(Source data)
━━━
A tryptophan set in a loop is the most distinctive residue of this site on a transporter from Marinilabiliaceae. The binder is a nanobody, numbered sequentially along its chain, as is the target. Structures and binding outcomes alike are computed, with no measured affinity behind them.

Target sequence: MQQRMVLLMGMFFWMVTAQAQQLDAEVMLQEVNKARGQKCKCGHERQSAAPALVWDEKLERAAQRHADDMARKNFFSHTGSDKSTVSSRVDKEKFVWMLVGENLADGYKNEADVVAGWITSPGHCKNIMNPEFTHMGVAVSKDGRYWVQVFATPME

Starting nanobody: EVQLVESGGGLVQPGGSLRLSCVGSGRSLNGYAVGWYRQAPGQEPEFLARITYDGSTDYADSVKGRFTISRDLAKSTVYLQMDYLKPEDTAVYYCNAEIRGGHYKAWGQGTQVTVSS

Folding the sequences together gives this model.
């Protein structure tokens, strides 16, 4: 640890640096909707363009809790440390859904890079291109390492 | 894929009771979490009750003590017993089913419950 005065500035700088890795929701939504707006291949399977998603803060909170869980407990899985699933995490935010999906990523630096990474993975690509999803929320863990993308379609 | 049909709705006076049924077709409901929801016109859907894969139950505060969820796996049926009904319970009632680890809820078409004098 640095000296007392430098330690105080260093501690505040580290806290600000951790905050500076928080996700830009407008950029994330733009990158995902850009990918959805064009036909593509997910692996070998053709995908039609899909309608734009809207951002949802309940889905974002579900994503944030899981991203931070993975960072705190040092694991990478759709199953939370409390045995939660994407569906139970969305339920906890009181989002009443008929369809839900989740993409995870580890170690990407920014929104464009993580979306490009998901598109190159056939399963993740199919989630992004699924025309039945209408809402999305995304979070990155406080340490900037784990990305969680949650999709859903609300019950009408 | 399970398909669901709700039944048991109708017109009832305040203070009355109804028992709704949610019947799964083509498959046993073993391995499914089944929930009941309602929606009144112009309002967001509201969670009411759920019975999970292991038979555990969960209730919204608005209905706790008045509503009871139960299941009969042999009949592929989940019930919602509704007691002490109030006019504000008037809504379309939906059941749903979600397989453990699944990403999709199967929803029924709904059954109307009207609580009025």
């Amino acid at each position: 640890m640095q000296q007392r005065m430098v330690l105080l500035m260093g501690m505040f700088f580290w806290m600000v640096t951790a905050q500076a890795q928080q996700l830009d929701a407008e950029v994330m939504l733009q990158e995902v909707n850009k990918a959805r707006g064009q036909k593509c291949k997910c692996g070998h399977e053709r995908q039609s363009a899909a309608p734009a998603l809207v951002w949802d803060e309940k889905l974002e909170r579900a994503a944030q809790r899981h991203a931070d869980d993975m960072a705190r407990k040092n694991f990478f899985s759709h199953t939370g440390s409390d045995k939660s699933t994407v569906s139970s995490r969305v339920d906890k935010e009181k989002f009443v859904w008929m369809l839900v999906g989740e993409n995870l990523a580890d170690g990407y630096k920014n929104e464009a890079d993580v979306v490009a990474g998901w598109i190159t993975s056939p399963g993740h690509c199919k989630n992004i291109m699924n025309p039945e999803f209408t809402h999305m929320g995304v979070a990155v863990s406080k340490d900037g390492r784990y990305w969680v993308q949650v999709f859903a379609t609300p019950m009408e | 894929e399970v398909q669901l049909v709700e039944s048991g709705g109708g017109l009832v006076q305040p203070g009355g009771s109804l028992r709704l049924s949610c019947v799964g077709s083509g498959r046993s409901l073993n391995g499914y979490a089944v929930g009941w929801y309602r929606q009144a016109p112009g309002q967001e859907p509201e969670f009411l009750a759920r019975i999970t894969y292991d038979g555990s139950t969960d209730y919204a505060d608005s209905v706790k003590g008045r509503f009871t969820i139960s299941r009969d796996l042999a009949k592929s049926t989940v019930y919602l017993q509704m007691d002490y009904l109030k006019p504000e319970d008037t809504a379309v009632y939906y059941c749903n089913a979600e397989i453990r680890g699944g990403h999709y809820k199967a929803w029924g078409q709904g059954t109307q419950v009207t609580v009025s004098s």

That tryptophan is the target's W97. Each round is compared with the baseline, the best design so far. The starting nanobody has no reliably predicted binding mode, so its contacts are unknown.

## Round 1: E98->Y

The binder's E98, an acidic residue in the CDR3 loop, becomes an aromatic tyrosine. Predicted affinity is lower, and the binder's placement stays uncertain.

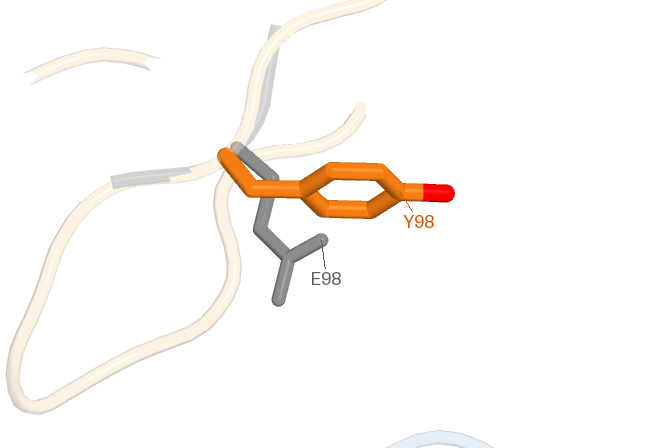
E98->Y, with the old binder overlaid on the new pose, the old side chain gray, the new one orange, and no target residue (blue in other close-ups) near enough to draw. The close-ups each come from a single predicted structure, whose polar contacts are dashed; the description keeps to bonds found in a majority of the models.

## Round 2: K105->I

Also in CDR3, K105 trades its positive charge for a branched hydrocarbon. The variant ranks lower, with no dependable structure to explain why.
━━━
» **ACTION ITEM**:
Your answer should hold every line of the entries that contains the string "tryptophan".

» **SOLUTION TO THIS TASK**:
A tryptophan set in a loop is the most distinctive residue of this site on a transporter from Marinilabiliaceae. The binder is a nanobody, numbered sequentially along its chain, as is the target. Structures and binding outcomes alike are computed, with no measured affinity behind them.
That tryptophan is the target's W97. Each round is compared with the baseline, the best design so far. The starting nanobody has no reliably predicted binding mode, so its contacts are unknown.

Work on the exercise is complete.